Description of the task:
From the entries below, copy exactly the lines from the one that contains "# Designing an" through the one that contains "In silico complex, binder", both included, and only those.

--------

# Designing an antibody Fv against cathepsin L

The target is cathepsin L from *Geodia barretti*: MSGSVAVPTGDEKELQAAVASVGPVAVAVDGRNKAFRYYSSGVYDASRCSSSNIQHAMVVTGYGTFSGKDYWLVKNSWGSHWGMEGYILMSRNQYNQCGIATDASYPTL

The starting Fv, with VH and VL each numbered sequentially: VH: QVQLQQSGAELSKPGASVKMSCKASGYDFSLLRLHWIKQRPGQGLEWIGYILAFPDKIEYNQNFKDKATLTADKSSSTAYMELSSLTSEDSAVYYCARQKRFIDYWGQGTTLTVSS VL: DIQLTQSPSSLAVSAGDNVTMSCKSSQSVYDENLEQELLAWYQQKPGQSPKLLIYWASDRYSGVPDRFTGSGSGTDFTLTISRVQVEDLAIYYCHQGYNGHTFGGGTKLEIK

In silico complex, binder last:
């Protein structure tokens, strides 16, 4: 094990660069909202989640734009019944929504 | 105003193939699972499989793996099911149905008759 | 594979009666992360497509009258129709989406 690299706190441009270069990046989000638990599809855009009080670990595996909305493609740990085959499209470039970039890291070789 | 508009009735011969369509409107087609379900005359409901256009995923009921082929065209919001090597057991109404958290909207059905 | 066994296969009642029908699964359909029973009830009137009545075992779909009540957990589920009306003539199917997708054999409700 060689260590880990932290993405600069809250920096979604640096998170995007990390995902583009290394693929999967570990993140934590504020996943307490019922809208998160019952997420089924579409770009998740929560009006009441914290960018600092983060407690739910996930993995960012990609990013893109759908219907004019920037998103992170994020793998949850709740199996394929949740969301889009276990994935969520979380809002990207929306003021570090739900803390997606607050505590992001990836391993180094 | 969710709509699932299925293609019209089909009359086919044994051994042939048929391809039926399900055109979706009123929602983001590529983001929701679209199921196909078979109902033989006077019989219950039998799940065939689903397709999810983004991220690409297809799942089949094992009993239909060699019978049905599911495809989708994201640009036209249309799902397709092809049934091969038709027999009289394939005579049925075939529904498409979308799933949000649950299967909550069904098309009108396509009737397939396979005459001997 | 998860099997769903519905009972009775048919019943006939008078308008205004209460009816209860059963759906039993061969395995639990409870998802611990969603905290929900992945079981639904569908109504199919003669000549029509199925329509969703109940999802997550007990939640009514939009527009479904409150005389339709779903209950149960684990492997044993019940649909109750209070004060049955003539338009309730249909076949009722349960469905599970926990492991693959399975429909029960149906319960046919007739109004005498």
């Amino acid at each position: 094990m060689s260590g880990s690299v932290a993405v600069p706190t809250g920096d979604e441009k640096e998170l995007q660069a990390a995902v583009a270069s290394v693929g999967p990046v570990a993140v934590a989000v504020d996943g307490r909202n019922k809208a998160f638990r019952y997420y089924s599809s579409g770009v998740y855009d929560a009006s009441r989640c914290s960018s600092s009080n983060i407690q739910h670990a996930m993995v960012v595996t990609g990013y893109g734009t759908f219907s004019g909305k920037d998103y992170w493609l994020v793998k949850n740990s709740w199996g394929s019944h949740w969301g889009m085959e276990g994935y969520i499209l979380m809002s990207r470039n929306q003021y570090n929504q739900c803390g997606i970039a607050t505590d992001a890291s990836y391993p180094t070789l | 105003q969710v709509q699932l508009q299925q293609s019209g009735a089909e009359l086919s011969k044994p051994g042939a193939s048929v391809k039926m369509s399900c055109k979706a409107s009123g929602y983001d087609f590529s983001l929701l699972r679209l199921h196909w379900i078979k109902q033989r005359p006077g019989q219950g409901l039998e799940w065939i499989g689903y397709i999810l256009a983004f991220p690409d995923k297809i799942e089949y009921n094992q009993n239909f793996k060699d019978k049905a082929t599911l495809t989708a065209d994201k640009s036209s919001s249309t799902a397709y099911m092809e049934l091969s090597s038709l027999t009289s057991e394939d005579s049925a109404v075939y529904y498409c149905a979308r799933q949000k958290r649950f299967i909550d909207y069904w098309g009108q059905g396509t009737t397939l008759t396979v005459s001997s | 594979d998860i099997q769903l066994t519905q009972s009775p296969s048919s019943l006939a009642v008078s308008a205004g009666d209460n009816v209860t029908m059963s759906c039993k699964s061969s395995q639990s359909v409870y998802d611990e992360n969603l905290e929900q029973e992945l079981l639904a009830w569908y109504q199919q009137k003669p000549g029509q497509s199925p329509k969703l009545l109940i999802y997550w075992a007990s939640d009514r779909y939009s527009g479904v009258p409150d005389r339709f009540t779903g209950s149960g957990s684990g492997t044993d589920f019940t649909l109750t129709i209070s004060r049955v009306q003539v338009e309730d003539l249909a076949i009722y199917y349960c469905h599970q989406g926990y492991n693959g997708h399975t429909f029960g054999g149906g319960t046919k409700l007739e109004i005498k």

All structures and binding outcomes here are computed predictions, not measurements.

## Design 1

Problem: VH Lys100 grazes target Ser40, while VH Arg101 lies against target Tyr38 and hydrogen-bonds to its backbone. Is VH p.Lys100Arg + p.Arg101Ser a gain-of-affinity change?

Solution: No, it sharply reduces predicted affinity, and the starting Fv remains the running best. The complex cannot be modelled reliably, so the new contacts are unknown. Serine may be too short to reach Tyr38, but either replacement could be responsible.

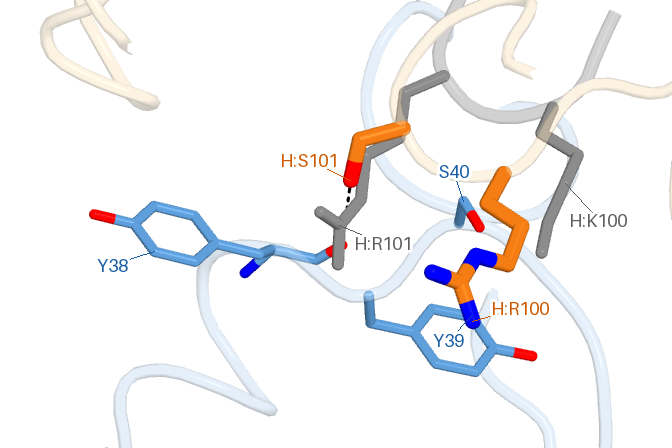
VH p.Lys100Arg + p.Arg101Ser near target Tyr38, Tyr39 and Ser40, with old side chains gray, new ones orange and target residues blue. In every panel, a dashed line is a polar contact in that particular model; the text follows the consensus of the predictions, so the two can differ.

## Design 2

--------

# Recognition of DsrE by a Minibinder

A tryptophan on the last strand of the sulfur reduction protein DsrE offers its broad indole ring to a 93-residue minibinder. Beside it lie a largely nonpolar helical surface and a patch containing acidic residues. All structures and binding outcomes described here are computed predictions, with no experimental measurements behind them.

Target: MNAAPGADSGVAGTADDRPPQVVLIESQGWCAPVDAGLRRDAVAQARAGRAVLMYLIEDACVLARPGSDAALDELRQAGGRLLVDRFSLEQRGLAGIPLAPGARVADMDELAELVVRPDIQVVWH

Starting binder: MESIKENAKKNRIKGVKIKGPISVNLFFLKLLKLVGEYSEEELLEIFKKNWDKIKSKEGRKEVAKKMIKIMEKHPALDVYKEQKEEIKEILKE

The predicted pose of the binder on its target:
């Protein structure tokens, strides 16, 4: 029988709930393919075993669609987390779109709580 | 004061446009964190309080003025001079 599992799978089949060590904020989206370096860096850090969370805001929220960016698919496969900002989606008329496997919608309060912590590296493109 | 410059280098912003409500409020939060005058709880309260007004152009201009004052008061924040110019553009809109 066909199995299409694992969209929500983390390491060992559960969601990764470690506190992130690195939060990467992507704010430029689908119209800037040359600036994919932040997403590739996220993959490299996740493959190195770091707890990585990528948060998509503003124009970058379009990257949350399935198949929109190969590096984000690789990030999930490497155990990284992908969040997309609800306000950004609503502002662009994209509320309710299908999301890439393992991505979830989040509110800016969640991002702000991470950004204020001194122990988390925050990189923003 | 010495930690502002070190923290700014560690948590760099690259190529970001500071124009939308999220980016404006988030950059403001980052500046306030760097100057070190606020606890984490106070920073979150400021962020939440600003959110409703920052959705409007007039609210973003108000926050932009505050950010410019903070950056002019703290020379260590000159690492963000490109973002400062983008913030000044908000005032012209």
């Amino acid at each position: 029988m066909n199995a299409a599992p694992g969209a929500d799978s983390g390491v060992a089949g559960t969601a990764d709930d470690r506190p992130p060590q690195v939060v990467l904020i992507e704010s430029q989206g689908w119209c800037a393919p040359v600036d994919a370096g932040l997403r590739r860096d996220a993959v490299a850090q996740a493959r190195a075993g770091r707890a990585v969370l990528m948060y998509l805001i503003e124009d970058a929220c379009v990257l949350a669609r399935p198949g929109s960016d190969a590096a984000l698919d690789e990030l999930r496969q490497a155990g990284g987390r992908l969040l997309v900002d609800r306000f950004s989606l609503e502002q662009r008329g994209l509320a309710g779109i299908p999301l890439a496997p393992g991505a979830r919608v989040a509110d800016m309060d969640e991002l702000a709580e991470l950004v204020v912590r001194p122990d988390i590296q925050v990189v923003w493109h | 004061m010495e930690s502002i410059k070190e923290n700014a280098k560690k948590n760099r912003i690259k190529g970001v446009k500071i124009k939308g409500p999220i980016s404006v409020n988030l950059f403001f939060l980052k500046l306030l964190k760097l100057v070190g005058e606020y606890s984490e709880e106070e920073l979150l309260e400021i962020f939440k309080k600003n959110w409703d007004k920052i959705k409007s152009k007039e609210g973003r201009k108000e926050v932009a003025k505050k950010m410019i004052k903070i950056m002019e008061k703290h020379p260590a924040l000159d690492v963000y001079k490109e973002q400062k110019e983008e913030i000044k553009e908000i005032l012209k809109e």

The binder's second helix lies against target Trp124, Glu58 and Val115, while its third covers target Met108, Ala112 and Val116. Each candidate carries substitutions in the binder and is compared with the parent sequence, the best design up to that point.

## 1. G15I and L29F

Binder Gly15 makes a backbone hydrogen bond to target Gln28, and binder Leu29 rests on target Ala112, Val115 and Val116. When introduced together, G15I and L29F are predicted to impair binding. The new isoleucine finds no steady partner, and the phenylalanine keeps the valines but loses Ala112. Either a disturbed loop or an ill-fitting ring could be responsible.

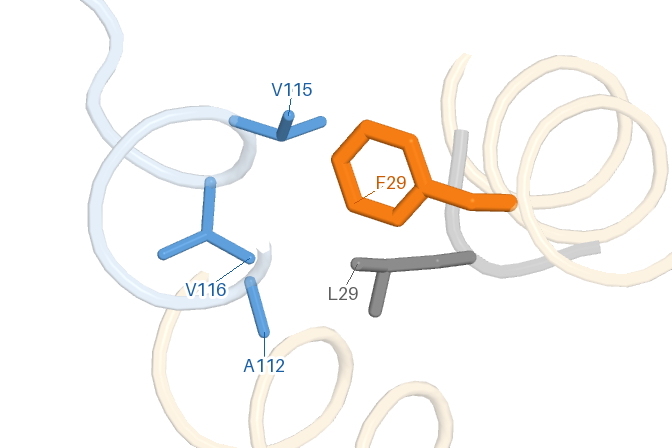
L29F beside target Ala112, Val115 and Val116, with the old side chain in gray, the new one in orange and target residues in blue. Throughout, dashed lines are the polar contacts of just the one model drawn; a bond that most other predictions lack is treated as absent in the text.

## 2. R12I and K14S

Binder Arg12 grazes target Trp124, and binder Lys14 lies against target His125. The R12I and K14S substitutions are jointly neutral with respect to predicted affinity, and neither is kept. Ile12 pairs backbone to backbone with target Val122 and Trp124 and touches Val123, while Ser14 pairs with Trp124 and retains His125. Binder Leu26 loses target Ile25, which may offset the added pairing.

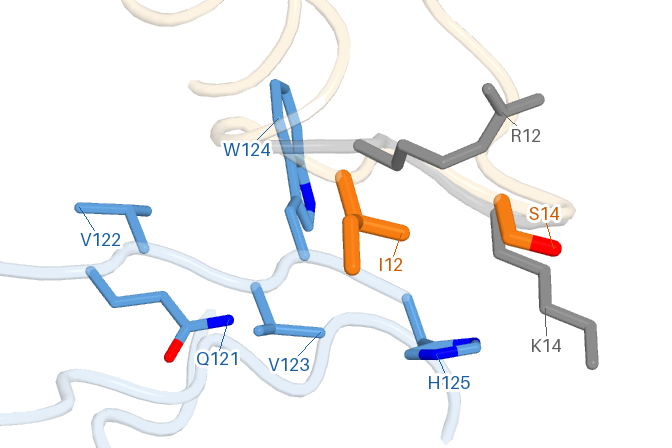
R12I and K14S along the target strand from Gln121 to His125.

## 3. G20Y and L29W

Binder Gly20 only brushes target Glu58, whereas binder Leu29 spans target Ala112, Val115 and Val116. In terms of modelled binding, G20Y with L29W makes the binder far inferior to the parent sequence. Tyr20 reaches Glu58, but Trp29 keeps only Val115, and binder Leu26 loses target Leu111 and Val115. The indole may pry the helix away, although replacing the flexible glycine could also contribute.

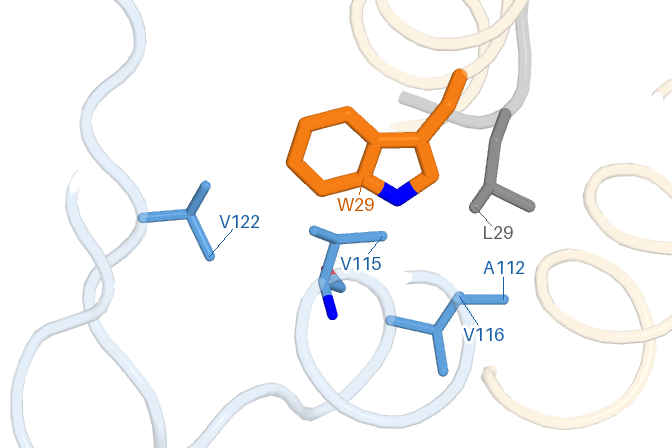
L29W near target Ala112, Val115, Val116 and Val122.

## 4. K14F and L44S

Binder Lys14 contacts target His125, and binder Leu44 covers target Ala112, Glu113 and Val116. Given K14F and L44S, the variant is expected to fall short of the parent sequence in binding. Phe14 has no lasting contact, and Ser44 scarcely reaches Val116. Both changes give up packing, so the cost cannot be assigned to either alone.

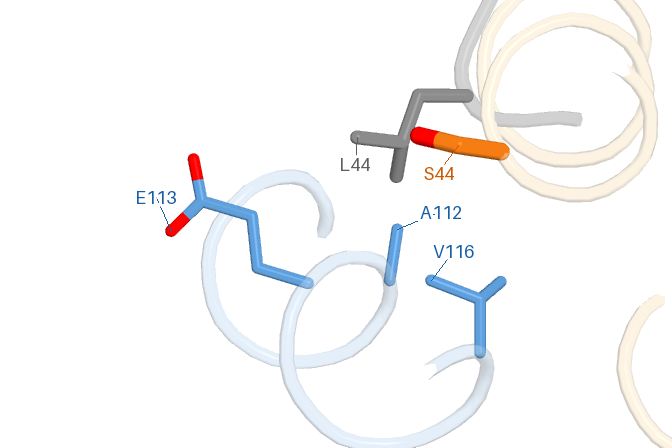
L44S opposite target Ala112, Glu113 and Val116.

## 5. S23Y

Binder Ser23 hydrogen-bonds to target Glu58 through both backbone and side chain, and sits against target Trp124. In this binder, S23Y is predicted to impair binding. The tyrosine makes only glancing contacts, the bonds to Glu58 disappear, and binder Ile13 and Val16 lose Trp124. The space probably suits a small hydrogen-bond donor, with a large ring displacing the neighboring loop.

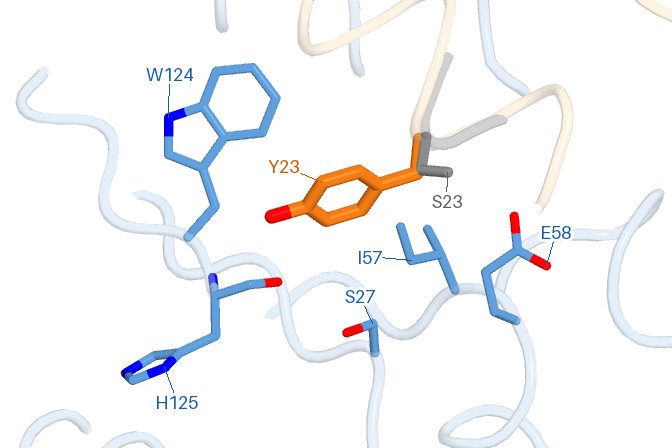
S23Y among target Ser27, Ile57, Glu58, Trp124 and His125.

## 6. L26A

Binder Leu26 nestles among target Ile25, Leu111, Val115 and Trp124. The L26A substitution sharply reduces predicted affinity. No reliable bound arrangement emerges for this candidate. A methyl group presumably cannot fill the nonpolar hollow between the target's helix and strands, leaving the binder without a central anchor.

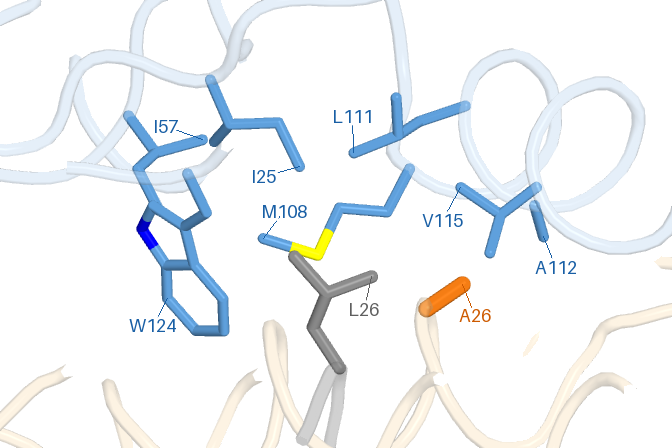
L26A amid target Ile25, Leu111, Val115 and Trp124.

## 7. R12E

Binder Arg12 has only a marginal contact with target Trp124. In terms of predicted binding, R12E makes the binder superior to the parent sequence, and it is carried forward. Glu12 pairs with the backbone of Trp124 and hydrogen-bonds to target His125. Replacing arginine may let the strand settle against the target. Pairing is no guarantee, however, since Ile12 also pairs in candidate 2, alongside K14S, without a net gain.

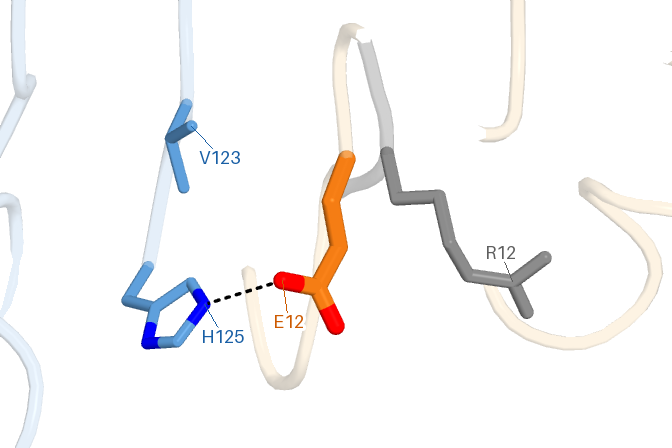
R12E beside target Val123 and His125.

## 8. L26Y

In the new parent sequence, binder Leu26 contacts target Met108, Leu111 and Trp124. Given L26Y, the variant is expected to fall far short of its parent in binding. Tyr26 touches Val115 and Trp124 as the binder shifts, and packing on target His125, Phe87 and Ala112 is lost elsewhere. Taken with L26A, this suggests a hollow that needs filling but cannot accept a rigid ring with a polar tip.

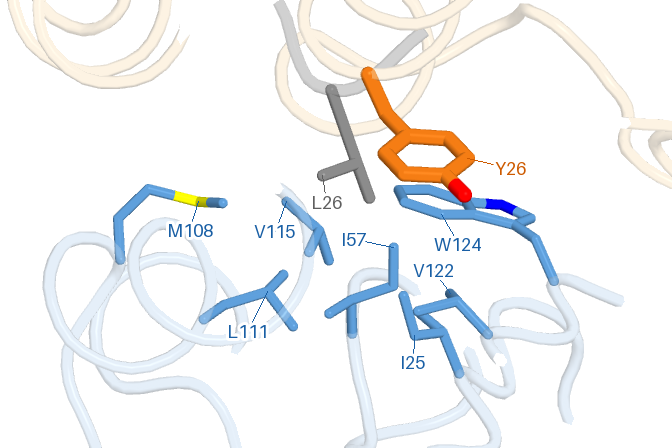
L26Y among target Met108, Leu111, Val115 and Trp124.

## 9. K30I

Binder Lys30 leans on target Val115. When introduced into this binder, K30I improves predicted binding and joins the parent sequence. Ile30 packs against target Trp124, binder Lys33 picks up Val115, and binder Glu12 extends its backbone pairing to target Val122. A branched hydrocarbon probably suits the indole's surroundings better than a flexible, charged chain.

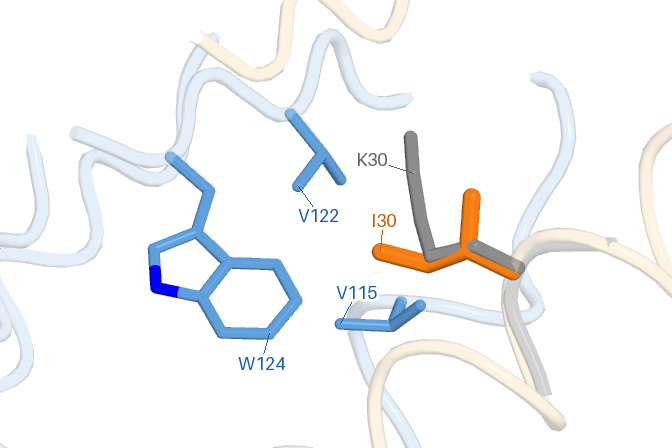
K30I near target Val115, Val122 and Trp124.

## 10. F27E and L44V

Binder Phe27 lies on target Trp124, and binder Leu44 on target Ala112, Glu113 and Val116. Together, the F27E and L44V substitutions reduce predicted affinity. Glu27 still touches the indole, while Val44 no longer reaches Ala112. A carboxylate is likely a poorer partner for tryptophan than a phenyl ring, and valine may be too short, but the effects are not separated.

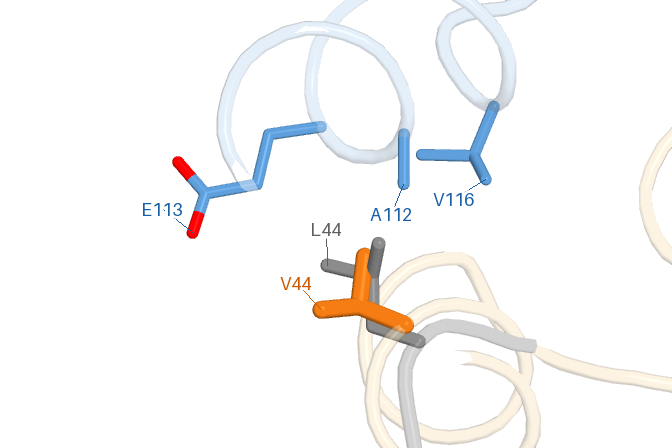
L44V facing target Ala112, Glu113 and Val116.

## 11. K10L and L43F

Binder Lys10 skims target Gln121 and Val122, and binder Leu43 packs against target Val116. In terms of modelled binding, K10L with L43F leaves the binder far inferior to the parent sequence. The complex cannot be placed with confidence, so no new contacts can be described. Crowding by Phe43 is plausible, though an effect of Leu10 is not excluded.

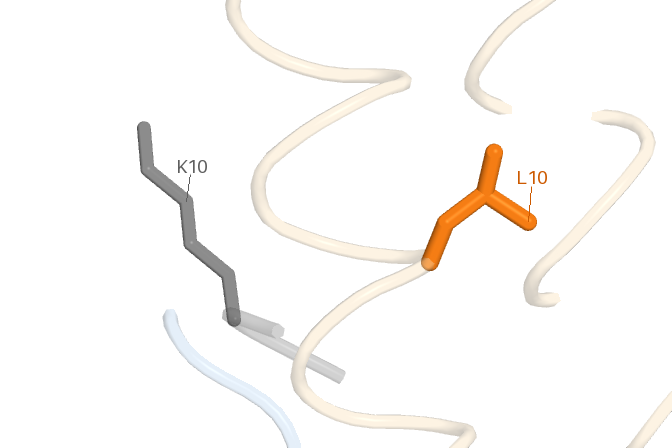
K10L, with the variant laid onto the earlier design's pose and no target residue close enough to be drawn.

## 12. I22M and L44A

--------

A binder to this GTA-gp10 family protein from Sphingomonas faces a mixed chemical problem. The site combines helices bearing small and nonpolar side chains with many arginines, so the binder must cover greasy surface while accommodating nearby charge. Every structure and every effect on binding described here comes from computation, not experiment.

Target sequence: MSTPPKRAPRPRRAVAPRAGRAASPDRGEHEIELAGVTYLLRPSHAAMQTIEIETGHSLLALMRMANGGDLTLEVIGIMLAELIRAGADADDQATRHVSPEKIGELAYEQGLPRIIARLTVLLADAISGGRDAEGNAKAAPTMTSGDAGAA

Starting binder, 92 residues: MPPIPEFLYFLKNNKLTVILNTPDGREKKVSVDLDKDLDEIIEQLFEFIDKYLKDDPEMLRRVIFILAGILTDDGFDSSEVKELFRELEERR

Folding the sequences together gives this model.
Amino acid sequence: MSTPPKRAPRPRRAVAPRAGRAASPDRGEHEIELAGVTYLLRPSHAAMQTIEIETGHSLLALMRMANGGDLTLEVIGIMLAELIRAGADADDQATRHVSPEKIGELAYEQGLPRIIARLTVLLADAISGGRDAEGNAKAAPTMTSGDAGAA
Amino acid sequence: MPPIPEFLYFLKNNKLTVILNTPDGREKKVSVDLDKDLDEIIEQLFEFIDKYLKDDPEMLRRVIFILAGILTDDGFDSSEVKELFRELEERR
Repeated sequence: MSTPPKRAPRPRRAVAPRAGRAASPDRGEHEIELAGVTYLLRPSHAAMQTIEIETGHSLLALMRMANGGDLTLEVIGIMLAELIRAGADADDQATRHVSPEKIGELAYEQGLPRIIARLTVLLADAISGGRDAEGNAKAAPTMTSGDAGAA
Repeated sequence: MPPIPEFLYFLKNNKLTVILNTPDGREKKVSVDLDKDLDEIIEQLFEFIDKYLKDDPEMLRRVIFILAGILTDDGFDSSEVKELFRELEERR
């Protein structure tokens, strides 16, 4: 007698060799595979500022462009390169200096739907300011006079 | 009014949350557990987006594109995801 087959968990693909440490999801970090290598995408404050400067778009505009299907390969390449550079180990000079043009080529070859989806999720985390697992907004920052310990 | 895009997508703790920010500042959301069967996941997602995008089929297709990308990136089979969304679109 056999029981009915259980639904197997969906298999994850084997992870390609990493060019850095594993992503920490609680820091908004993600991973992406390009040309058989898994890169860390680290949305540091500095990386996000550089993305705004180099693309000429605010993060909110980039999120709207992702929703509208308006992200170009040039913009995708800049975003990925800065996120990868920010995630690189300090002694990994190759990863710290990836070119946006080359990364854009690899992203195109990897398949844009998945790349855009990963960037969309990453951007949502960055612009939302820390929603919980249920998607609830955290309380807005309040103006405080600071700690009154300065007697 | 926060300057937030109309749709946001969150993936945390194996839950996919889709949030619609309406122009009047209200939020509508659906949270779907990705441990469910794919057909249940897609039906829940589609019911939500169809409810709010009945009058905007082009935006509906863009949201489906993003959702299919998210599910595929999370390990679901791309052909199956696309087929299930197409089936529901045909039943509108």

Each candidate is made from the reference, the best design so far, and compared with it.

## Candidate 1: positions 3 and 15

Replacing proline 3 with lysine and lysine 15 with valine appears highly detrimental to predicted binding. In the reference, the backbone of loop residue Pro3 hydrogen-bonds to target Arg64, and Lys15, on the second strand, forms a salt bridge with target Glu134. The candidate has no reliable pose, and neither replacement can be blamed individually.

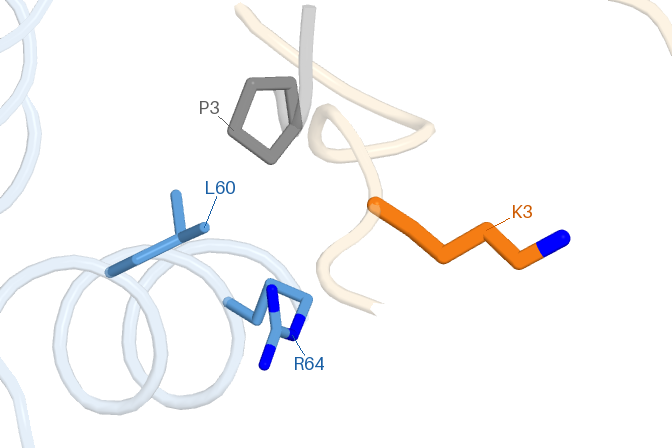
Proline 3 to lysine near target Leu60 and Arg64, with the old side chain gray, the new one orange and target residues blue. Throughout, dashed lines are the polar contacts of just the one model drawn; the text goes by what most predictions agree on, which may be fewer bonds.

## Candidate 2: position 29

--------

Solved exercise:
# Designing an antibody Fv against cathepsin L

The target is cathepsin L from *Geodia barretti*: MSGSVAVPTGDEKELQAAVASVGPVAVAVDGRNKAFRYYSSGVYDASRCSSSNIQHAMVVTGYGTFSGKDYWLVKNSWGSHWGMEGYILMSRNQYNQCGIATDASYPTL

The starting Fv, with VH and VL each numbered sequentially: VH: QVQLQQSGAELSKPGASVKMSCKASGYDFSLLRLHWIKQRPGQGLEWIGYILAFPDKIEYNQNFKDKATLTADKSSSTAYMELSSLTSEDSAVYYCARQKRFIDYWGQGTTLTVSS VL: DIQLTQSPSSLAVSAGDNVTMSCKSSQSVYDENLEQELLAWYQQKPGQSPKLLIYWASDRYSGVPDRFTGSGSGTDFTLTISRVQVEDLAIYYCHQGYNGHTFGGGTKLEIK

In silico complex, binder last:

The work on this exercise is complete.